First, the Monday essay is going to see a few multi-part essays. When I started brainstorming ideas to write on, I ran into several that I really wanted to expound on but would require far too much text for a single blog entry. Well, too much for an entry I expected anyone to actually read. So, I held off on them until now. After all, I didn’t want to start the blog with “A Study of the Interstellar Migration of Butterflies, parts 1 through 22”.

Second, as I get more into the publishing game, the Wednesday column is going to turn a bit more personal as I share the gory details of the process, especially this first time through. Later, I’ll probably shift more to talking about the actual writing stuff. That may very well bore readers to tears, but I’m afraid it’s inevitable: if you give a writer a blog, sooner or later he starts blathering about voice, pacing, and the superiority of the Oxford comma.

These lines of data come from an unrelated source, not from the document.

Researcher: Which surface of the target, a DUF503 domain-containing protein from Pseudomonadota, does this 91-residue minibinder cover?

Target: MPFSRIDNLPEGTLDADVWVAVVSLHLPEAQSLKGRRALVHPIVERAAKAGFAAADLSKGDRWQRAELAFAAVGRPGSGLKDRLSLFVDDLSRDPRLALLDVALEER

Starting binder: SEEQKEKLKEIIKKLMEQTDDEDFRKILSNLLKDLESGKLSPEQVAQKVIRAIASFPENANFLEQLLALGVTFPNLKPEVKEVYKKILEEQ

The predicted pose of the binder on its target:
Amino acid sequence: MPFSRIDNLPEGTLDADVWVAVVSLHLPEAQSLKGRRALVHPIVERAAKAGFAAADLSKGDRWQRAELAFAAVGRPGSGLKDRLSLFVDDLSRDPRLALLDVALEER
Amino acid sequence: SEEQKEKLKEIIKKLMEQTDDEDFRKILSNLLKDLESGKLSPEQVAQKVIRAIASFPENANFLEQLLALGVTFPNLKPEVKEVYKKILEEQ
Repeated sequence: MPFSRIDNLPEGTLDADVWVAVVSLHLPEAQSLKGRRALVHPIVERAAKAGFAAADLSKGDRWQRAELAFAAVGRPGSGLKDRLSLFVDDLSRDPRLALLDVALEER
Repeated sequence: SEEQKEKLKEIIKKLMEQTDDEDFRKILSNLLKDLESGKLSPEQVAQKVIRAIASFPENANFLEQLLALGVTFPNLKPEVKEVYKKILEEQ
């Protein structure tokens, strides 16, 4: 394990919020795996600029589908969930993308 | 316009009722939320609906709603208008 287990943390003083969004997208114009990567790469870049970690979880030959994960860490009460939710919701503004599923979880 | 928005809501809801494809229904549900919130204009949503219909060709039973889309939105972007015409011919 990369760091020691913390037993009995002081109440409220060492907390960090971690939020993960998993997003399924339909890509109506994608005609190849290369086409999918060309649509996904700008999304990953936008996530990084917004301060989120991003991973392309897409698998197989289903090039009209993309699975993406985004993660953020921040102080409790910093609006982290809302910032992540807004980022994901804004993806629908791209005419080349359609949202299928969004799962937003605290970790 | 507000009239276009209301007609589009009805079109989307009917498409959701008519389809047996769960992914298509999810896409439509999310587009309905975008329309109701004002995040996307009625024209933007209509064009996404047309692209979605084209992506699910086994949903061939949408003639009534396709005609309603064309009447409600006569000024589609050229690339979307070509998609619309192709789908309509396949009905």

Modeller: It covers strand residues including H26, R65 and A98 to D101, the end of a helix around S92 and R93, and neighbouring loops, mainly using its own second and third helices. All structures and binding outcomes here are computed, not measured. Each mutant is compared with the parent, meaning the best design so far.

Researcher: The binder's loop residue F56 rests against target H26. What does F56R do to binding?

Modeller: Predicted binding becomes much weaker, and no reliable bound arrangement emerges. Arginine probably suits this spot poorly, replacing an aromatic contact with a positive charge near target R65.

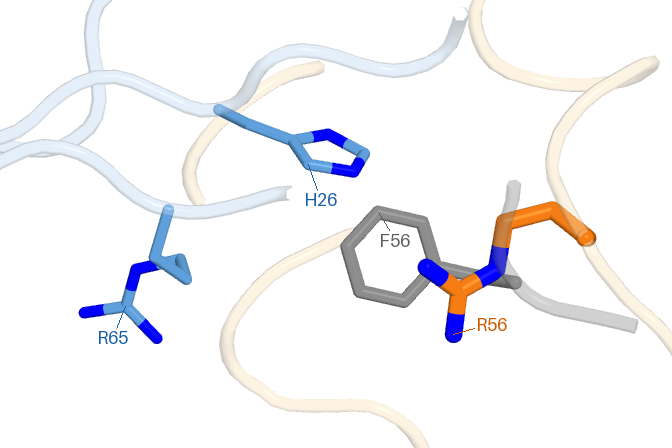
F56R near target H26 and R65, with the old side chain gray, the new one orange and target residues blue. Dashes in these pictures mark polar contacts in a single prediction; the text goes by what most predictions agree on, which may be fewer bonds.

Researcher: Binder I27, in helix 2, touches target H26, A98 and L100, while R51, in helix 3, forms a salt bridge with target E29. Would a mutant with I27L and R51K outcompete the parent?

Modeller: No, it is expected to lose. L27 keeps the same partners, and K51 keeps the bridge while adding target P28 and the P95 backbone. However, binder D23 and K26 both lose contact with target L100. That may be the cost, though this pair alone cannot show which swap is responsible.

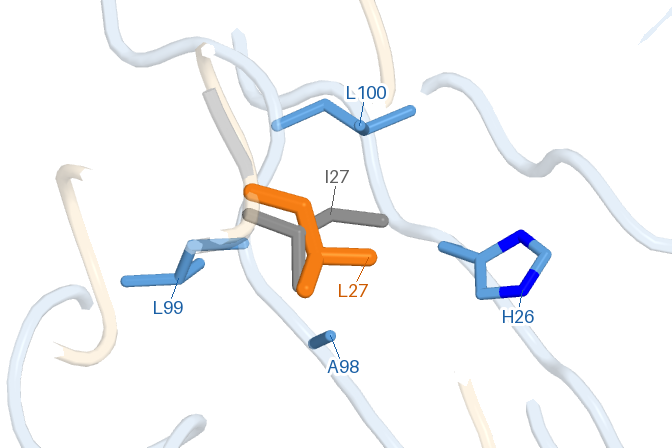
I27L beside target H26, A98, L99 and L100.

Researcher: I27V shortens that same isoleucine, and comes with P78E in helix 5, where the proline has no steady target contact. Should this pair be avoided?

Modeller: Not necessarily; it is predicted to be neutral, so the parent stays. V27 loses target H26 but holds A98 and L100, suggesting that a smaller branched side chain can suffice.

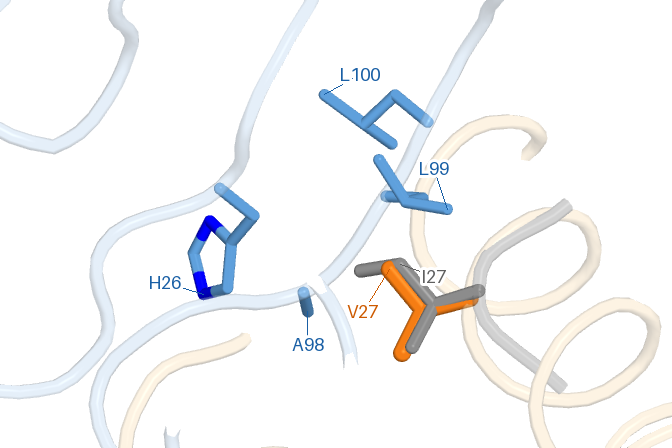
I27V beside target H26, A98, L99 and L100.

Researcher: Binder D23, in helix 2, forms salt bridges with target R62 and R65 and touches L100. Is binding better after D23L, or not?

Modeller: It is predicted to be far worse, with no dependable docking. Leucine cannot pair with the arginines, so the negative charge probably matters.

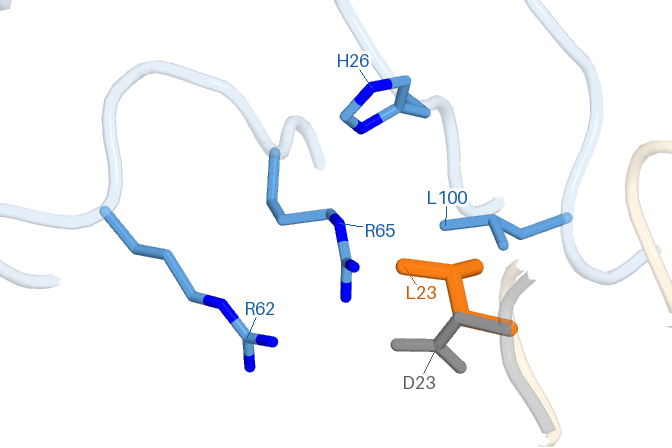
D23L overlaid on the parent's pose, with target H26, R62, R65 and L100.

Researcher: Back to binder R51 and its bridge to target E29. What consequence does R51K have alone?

Note: my original concept for this blog was to do it as a podcast, likely a weekly one, where the Monday, Wednesday, and Friday entries were simply different sections of the podcast, probably coming in at the 20-40 minute range. However, some hiccups with recording and sound editing kept the blog on hold for over a year before I finally set the podcast idea aside, at least temporarily. I don’t expect to pick it up again this year, but you never know. However, even if I did add it as a podcast, I would almost certainly keep the text portions as they are.

So that’s it for 2012. Hopefully, I’ll be greeting 2013 with success. At the very least, I’ll be greeting it with a big raspberry for all those Mayan calendar doofuses… doofusses… doofi… hell, why doesn’t the dictionary ever conjugate the one word you really need?

Beneath the Sky, draft 2.1

I just finished off the edits to Beneath the Sky, bringing it up to draft 2.1.  Many thanks to my alpha/beta readers (Andrew, Julia, and Rose) for their feedback on the earlier drafts.

I still have to do another copy-edit pass on it (draft 2.11) before I can really declare it finished.  And then I’ll have to figure out what to do with it, but that’s a whole other topic.